Available records >>

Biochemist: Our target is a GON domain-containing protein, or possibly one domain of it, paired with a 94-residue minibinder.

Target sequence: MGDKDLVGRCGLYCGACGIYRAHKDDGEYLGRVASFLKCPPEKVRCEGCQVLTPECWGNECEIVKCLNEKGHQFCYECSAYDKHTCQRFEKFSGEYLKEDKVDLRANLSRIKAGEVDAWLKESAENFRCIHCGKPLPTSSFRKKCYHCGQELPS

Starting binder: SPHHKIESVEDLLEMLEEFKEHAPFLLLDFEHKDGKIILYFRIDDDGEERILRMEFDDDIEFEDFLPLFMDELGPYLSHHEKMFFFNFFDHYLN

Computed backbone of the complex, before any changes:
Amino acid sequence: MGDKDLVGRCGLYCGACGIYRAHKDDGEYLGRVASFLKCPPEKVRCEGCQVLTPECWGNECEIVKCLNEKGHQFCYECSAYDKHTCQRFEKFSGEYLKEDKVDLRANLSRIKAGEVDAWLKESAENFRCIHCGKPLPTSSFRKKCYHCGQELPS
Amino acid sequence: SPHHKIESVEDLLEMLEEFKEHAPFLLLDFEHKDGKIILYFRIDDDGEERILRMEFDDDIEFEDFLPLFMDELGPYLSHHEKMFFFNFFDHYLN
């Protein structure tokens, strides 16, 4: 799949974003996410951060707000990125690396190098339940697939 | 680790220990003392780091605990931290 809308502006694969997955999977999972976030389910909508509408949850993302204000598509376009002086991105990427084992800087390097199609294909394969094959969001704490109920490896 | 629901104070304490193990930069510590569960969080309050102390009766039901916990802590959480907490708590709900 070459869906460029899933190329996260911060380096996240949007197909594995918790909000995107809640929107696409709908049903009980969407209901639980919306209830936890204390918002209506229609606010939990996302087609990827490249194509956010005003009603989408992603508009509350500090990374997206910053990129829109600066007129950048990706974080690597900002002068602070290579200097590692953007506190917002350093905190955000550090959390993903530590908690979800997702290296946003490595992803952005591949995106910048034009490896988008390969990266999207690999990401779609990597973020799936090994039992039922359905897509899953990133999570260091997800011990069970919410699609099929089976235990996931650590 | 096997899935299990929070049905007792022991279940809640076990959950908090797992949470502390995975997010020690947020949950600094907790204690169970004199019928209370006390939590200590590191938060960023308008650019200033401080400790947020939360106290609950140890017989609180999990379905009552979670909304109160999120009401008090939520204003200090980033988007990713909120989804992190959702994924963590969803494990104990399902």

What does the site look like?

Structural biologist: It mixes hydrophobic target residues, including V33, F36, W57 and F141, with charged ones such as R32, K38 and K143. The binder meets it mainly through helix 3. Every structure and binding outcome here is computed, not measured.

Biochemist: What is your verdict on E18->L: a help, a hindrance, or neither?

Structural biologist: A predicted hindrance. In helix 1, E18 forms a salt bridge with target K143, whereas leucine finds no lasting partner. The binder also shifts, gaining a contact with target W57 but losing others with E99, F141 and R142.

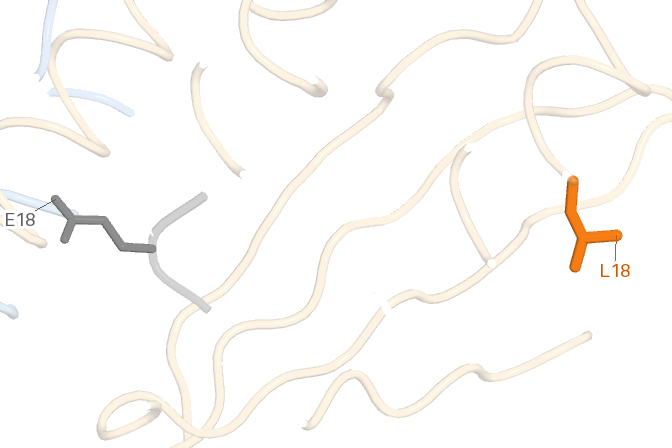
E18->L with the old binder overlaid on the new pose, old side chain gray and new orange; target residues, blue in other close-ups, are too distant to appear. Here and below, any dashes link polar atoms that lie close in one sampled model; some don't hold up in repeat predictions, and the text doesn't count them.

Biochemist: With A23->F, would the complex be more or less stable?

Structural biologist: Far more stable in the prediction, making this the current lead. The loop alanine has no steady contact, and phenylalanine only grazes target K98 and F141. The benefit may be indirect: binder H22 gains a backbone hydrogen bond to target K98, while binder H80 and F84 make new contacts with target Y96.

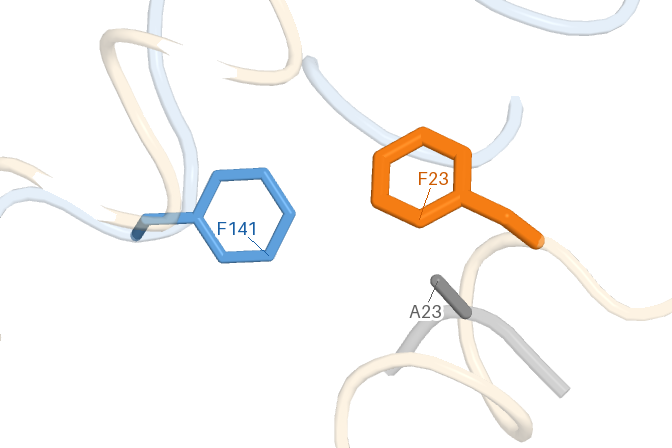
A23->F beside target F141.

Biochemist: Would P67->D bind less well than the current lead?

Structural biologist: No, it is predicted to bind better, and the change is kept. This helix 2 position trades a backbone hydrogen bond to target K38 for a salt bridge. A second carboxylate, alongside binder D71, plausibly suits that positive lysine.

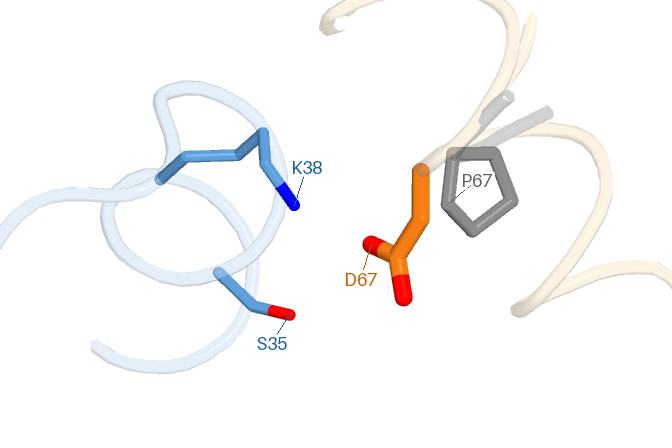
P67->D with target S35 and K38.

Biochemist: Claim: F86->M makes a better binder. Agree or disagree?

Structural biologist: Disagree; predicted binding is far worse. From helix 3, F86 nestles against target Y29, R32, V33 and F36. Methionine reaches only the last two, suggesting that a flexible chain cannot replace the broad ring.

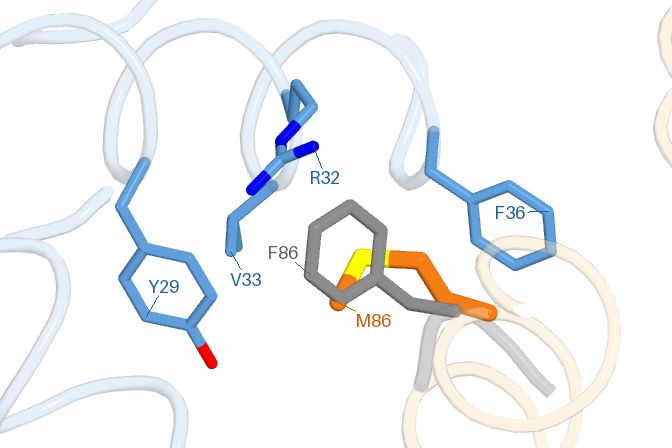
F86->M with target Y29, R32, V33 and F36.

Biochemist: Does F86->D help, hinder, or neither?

Instructions for the task >> Go through the data above and copy each line that holds the word "salt".

Solution for this task >>
Structural biologist: A predicted hindrance. In helix 1, E18 forms a salt bridge with target K143, whereas leucine finds no lasting partner. The binder also shifts, gaining a contact with target W57 but losing others with E99, F141 and R142.
Structural biologist: No, it is predicted to bind better, and the change is kept. This helix 2 position trades a backbone hydrogen bond to target K38 for a salt bridge. A second carboxylate, alongside binder D71, plausibly suits that positive lysine.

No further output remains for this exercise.